Tropical passion flower

¿ Cuántas veces hemos oído decir que la primavera la sangre altera?. Muchas. Quizá demasiadas. Aunque este año el principio de la primavera viene plagado de lluvia, frío y mal tiempo en general, el cauce emocional volverá a su lugar y las hormonas volverán a dispararse como todos los años en estas fechas.

Cuando acaba el invierno, el frío va dejando paso a un tiempo más apacible. Los días son más largos y más luminosos, nuestro cerebro y nuestras hormonas se disparan y hacen crecer el apetito sexual. Como si un oso saliera de su caverna, las ganas de sexo aumentan exponencialmente durante la primavera. Por otra parte, la mejora del clima hace que salgamos más a la calle, que nos relacionemos con más intensidad con otras personas y queramos pasar un buen rato. En resumen, nuestros impulsos y deseos más carnales toman el control de nuestro pensamiento y de nuestro mundo. Pero, ¿ es cierto que el deseo sexual aumenta durante la primavera?.
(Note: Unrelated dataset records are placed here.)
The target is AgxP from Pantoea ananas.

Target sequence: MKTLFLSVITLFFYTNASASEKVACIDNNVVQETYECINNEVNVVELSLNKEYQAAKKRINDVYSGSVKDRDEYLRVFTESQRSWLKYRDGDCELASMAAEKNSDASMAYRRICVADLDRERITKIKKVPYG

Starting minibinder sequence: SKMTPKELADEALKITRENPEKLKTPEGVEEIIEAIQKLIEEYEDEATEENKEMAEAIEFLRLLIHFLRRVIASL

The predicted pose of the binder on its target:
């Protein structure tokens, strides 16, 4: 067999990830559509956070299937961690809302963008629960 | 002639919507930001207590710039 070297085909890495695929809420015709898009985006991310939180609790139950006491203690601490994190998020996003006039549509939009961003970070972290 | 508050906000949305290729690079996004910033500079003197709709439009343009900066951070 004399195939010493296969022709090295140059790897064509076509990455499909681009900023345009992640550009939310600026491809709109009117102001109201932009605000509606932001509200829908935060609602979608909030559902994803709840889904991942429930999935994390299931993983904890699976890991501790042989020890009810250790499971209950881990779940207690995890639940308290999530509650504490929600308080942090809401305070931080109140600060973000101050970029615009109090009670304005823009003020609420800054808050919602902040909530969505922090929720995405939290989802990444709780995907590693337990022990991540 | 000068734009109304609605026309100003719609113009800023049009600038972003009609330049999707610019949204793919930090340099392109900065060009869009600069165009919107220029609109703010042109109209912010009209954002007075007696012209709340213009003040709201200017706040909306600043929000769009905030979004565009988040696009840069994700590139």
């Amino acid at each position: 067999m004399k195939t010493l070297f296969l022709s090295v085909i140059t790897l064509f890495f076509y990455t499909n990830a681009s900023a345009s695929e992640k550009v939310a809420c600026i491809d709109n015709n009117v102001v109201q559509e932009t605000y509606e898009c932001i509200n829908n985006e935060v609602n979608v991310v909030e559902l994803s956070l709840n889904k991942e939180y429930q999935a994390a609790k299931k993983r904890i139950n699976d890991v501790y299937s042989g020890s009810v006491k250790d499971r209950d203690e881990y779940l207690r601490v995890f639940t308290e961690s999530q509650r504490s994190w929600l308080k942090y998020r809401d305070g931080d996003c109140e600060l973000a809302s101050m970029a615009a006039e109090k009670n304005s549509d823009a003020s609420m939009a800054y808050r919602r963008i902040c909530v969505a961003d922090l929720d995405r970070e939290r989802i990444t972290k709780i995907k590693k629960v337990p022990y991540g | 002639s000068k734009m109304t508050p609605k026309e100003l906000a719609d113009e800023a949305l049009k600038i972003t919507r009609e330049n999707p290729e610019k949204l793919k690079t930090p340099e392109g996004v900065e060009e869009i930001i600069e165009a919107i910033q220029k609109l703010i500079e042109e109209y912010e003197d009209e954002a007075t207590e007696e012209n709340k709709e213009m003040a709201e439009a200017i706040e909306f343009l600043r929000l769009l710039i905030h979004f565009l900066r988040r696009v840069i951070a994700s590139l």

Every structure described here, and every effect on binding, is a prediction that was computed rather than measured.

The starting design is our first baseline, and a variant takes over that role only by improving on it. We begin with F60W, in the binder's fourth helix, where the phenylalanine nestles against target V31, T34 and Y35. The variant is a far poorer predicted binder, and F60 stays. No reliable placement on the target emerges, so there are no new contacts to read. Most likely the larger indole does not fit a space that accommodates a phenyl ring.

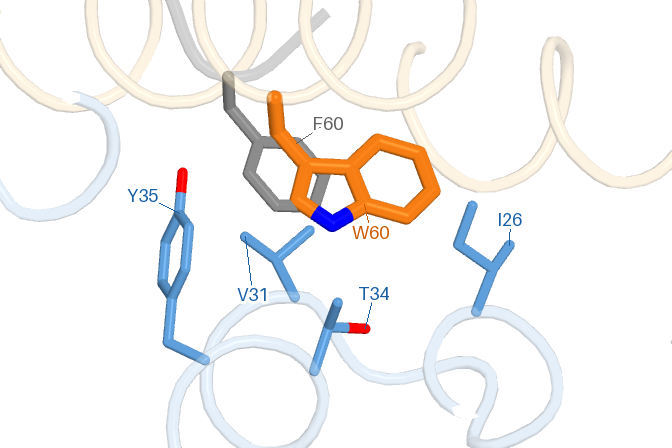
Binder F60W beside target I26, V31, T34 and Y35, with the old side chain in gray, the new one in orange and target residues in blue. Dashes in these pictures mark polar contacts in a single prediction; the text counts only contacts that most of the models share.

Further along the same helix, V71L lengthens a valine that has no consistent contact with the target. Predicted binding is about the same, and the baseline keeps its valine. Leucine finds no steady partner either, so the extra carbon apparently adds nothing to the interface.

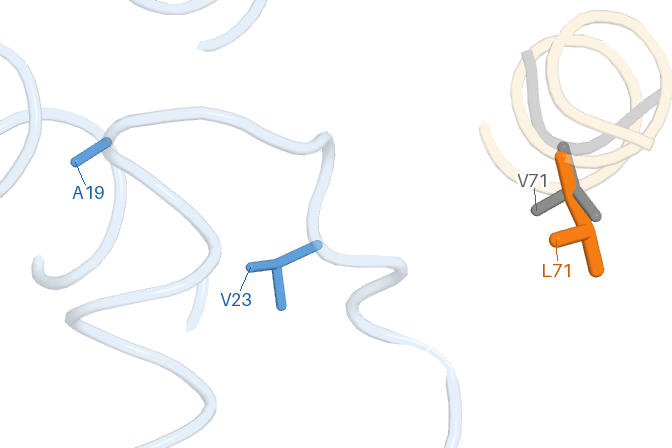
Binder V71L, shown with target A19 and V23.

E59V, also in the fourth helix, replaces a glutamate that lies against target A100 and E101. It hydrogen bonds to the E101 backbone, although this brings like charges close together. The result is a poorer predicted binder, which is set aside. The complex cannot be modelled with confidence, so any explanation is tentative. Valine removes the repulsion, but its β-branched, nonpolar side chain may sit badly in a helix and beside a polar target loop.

Algunos estudios ponen de manifiesto a la primavera como la estación más sexual, aunque no sean totalmente concluyentes. Ya sabemos que existen estudios para todo. Y no hablamos solo a nivel de España o Europa. Es un fenómeno a nivel mundial, sin distinción de continentes. El nivel de testosterona aumenta con la vitamina D que genera nuestro organismo al estar más tiempo expuestos a la luz solar. De la misma forma que se reduce en invierno, aumenta en primavera y verano. No funciona en todos los hombres por igual pero sí se cumple en la mayoría.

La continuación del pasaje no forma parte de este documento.